Data extracts Block Start

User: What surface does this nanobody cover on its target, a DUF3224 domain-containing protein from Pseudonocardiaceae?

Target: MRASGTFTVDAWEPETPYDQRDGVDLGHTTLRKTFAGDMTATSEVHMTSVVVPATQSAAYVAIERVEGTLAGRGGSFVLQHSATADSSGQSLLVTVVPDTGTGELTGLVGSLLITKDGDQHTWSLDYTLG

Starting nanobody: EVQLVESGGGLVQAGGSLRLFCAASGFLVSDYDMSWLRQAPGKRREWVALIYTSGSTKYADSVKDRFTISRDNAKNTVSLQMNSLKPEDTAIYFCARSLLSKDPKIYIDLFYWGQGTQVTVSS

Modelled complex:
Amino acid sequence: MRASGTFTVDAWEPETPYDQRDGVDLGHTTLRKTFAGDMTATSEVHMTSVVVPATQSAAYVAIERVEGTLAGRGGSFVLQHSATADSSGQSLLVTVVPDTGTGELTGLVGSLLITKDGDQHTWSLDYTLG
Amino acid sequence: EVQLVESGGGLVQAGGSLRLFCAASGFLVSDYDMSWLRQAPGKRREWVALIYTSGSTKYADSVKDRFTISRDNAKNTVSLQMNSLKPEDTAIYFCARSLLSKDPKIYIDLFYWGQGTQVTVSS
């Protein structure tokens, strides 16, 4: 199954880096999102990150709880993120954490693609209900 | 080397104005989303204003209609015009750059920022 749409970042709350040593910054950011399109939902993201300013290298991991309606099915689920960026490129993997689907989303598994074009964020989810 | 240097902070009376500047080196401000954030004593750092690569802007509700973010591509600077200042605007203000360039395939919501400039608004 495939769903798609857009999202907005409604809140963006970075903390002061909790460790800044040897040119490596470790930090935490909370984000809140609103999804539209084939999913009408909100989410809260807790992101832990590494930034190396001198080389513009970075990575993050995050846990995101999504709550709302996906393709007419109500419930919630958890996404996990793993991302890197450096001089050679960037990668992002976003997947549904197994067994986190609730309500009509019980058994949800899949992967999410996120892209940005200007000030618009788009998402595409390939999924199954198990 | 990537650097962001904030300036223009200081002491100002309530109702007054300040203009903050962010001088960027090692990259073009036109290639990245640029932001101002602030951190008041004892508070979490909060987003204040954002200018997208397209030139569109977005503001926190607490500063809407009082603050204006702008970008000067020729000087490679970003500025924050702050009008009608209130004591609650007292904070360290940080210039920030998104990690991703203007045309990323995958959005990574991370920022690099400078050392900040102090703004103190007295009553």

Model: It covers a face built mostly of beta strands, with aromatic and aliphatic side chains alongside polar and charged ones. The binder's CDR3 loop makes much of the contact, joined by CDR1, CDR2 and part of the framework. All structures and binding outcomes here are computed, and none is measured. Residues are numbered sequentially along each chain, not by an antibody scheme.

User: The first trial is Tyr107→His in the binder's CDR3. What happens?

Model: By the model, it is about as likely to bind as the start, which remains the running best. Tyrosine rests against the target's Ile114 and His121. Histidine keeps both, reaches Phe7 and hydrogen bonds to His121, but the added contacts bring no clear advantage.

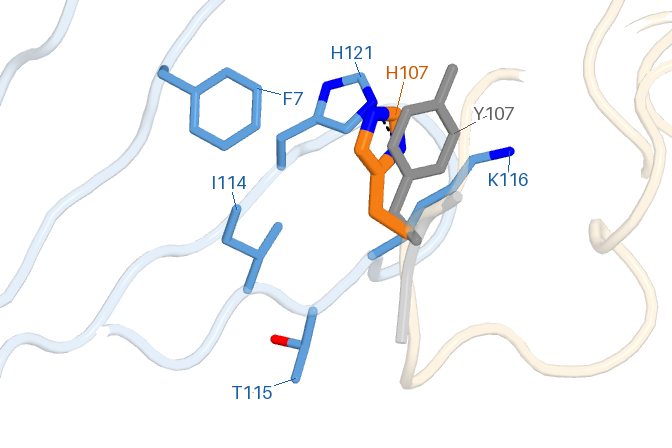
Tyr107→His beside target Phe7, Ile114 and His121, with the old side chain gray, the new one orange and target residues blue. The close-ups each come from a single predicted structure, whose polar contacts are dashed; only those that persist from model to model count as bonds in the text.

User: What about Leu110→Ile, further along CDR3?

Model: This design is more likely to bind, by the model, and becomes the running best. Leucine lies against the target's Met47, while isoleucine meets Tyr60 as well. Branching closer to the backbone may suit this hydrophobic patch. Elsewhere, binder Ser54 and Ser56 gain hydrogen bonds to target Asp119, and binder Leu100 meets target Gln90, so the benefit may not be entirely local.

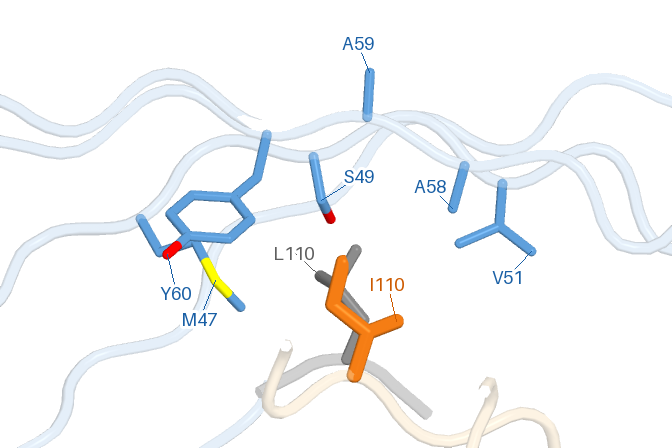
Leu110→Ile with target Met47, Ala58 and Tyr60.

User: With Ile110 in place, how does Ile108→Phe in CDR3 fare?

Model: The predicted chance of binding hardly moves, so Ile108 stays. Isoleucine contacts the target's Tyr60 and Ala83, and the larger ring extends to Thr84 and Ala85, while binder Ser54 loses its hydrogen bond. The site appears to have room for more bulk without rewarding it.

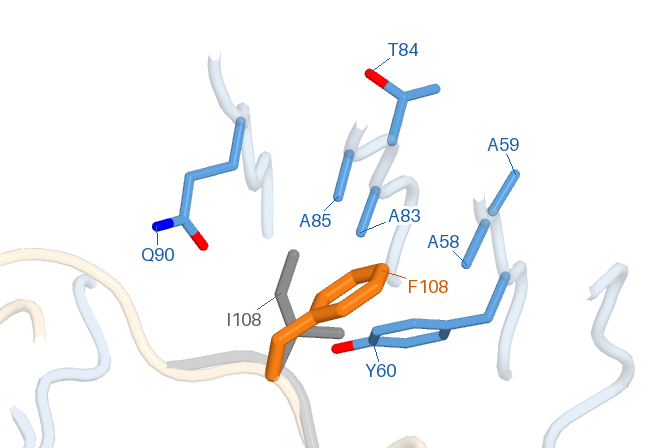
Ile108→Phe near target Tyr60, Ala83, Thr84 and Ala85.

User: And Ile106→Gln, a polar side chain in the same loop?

Data extracts Block End

Task instructions: Working from the line with "Model: The predicted" down through the last line of the records, give every line again exactly, but no pictures.

Worked solution:
Model: The predicted chance of binding hardly moves, so Ile108 stays. Isoleucine contacts the target's Tyr60 and Ala83, and the larger ring extends to Thr84 and Ala85, while binder Ser54 loses its hydrogen bond. The site appears to have room for more bulk without rewarding it.

Ile108→Phe near target Tyr60, Ala83, Thr84 and Ala85.

User: And Ile106→Gln, a polar side chain in the same loop?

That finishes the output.